Когда Дарэм впервые к ней обратился, она полусерьёзно задумалась, не злоупотребляет ли состоянием человека, немного съехавшего с катушек. Теперь она не могла отмести это соображение как ханжеское и оскорбляющее собрата-эксцентрика. Речь шла не о фанатике искусственной жизни, у которого денег больше, чем здравого смысла. Бывший психбольной собирался потратить тридцать миллионов долларов чужих денег, чтобы «доказать» собственную нормальность и повести клоны своих последователей в кибернетический рай, которому предстоит просуществовать около двадцати секунд. Попытка урвать себе кусочек от этих миллионов, пусть самую малость, походила на стремление заработать, накрывая стол для Джонстаунского самоубийства.[9]
— Если вы не согласитесь доделать зародыш биосферы, — настаивал Дарэм, — кем мне вас заменить? Больше никто не способен даже отдалённо понять всё, что с этим связано.

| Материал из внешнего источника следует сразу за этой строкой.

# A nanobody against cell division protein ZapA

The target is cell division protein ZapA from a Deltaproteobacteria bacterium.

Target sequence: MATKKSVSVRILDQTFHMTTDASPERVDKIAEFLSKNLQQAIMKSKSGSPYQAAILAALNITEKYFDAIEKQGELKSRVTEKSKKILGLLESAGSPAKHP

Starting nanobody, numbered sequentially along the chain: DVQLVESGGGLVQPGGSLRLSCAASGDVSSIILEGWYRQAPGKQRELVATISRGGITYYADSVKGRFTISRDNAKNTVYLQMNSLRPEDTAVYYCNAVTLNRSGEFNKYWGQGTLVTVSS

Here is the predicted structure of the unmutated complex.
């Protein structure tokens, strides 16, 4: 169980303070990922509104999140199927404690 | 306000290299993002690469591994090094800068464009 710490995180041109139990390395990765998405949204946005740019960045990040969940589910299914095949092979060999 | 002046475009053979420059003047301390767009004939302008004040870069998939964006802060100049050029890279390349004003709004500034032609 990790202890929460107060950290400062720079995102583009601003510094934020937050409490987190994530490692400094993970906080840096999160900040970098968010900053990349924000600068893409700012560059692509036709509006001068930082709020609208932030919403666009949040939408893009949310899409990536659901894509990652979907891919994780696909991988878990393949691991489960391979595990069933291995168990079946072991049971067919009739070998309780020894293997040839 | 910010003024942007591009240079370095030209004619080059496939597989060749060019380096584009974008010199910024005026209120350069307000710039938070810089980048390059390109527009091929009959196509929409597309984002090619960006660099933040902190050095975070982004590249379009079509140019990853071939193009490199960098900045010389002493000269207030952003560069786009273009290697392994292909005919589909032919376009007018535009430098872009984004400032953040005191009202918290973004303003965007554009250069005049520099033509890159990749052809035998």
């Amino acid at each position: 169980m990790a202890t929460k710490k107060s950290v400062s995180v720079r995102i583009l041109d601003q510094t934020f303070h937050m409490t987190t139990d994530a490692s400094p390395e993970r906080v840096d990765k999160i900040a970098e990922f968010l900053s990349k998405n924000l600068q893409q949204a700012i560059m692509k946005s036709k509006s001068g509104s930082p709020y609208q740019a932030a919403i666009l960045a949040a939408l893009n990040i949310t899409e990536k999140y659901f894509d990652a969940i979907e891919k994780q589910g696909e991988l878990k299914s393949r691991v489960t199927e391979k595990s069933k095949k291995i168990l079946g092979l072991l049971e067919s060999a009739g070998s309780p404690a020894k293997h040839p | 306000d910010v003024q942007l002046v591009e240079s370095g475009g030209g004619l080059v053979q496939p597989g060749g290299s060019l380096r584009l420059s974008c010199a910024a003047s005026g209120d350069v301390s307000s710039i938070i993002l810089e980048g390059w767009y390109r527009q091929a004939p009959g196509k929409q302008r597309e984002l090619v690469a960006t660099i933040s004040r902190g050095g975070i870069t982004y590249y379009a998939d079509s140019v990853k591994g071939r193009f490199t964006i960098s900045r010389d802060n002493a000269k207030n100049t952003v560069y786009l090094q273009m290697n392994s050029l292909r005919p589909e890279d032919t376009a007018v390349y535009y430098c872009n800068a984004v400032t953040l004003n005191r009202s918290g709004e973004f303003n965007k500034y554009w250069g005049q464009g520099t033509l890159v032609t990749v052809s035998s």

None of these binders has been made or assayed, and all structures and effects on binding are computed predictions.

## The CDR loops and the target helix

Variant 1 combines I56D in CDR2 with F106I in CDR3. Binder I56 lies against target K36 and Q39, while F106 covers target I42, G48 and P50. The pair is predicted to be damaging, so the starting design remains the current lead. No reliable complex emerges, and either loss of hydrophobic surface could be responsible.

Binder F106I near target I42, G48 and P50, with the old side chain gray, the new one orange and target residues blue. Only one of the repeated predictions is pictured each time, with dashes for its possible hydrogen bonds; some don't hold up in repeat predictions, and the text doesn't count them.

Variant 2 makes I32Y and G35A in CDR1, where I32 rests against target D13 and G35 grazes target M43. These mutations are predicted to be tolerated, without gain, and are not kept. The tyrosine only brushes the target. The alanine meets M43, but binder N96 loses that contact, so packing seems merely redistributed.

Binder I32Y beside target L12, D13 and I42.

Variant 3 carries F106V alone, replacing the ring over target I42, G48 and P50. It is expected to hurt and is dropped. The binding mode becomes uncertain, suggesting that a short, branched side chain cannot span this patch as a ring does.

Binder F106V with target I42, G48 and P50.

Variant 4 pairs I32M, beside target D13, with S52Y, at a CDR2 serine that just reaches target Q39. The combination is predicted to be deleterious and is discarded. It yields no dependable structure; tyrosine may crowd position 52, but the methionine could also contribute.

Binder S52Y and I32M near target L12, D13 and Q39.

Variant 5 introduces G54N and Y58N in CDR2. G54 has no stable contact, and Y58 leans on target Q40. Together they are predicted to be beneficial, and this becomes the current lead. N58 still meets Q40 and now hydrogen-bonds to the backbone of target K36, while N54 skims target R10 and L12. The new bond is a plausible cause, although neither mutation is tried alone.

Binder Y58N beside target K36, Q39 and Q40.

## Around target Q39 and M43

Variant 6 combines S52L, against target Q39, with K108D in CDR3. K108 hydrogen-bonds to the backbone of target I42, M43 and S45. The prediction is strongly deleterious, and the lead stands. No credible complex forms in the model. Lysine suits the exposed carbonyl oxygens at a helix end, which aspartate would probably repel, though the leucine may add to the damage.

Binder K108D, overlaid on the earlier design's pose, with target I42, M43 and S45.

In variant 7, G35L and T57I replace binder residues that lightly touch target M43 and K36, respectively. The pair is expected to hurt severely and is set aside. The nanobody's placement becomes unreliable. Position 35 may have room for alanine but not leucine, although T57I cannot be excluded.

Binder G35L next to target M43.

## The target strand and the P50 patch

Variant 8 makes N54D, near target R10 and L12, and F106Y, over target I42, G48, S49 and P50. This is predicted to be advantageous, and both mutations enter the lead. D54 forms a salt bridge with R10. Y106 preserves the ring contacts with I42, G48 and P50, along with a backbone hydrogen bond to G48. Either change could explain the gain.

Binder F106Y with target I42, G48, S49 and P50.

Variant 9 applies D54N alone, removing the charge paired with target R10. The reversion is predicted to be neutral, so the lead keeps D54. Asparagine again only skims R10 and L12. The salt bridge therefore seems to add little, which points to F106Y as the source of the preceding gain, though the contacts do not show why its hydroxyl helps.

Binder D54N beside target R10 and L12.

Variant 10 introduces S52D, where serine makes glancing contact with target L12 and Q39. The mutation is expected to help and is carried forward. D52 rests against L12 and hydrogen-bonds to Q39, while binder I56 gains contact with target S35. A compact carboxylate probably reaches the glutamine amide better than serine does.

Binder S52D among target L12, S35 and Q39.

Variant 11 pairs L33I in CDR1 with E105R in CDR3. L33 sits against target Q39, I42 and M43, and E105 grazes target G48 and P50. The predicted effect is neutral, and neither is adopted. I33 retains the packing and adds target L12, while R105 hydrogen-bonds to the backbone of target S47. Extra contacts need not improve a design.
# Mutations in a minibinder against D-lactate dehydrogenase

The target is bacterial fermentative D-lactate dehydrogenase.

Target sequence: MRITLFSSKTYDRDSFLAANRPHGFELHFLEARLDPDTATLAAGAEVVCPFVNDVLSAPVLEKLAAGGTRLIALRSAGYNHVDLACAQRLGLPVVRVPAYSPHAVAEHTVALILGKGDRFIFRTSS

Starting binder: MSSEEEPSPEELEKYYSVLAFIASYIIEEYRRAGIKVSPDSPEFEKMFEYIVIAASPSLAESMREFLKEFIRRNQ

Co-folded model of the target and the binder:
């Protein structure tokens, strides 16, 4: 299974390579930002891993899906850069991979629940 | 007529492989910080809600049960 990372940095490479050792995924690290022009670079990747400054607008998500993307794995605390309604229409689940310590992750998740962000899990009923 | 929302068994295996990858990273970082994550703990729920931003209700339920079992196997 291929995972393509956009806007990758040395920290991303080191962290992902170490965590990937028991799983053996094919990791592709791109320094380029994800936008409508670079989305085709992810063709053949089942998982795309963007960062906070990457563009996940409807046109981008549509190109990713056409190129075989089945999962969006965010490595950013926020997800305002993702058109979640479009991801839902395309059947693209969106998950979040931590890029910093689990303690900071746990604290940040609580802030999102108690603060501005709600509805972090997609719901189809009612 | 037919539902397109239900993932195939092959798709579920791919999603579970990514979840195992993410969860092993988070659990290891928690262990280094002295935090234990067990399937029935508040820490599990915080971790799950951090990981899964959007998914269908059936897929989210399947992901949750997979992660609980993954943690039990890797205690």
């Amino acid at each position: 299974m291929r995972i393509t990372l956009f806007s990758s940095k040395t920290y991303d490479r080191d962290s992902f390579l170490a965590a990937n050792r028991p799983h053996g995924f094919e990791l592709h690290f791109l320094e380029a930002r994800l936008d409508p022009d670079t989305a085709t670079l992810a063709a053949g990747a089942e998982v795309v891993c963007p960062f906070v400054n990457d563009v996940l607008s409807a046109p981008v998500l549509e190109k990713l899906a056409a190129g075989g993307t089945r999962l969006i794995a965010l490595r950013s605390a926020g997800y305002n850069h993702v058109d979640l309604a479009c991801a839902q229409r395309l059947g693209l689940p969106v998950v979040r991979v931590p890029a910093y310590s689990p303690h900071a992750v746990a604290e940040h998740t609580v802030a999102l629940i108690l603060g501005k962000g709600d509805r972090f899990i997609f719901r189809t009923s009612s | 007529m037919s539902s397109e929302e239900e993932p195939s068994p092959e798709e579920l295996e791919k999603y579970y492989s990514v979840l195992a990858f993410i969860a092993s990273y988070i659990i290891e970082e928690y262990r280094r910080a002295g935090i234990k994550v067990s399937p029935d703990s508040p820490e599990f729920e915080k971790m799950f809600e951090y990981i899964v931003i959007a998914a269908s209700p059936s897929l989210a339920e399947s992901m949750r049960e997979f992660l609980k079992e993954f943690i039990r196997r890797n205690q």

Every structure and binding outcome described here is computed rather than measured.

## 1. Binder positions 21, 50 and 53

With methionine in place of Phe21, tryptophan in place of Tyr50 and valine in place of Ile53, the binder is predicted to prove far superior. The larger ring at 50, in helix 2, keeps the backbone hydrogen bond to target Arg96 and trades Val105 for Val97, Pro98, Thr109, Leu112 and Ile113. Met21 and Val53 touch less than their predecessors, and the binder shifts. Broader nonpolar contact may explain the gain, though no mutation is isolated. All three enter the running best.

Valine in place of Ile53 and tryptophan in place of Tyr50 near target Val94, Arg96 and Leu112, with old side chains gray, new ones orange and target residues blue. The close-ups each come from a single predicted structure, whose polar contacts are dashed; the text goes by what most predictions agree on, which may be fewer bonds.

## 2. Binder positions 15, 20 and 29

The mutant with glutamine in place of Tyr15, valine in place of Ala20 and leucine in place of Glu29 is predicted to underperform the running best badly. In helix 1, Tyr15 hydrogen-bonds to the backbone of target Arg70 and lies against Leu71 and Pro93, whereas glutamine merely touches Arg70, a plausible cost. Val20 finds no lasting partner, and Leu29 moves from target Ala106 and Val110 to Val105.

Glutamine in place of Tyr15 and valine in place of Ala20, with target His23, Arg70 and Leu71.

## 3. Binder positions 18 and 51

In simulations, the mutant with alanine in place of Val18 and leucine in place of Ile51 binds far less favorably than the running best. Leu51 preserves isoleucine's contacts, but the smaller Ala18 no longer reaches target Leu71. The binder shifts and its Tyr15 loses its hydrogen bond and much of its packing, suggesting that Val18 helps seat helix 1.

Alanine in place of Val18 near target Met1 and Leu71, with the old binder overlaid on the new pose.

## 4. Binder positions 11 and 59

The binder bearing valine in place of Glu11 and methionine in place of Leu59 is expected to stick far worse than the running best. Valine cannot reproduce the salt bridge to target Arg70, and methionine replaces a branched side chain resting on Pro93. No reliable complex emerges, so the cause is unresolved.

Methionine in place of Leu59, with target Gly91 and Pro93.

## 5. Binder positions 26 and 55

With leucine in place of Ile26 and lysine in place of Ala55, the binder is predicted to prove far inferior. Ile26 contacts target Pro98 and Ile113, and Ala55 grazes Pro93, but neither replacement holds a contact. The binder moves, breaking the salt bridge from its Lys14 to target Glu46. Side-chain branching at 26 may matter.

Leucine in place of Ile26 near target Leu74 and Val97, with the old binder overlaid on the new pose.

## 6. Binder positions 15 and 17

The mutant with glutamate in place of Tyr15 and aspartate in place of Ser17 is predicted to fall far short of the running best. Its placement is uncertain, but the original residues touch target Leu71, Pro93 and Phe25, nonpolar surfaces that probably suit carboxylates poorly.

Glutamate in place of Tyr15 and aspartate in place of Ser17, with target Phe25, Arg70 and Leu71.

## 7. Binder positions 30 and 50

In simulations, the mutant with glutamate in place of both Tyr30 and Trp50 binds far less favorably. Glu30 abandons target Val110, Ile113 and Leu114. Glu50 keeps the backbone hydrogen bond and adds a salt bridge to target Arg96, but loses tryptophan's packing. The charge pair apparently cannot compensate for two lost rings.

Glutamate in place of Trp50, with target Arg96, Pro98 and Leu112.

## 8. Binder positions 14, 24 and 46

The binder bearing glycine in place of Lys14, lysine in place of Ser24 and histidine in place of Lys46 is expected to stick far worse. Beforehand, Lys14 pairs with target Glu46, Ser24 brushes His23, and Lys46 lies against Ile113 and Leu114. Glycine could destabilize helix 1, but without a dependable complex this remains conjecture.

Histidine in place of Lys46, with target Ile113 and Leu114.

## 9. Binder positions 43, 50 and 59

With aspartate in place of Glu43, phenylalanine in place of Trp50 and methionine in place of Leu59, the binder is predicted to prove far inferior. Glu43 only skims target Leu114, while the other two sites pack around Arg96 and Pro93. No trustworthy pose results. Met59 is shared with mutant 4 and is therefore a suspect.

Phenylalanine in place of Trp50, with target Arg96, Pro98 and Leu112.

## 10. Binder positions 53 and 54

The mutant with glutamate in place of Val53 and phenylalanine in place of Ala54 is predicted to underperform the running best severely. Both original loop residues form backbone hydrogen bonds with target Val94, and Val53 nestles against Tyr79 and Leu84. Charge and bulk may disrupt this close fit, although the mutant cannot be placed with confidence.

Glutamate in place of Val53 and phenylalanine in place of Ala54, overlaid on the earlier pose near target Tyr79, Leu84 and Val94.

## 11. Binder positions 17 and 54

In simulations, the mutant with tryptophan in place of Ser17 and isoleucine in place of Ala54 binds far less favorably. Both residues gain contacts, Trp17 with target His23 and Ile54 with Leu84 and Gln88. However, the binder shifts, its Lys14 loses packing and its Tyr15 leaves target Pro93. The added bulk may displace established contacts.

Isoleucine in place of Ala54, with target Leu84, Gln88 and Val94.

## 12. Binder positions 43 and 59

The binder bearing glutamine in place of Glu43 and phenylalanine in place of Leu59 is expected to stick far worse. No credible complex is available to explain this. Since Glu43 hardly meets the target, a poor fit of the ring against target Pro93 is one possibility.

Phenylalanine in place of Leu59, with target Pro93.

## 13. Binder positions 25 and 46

Мария бросила на него острый взгляд.
— Не начинайте мне льстить. Насчёт зародыша тоже не обольщайтесь. Вы просили у меня пакет убедительных данных и получите только это, даже если я закончу работу. Если вы рассчитываете, что обитатели планеты Ламберт поднимутся на задние лапки и заговорят с вами… Я не могу гарантировать, что это произойдёт, даже если вы прогоните программу миллиард раз. Вам следовало бы симулировать биохимию реального мира. По крайней мере точно известно, что эта система способна породить разумную жизнь. А у вас, предположительно, компьютерных мощностей хватит и на такое.
— A. lamberti представляется проще и надёжнее, — рассудительно парировал Дарэм. — Любой организм реального мира, смоделированный на субатомном уровне, окажется слишком сложной программой, чтобы заранее её испытать на физическом компьютере. А если из этого ничего не выйдет, будет поздно менять решение и испытывать другой подход, когда мы окажемся заперты во вселенной ТНЦ с кучей книг и журналов, но без опыта и специалистов.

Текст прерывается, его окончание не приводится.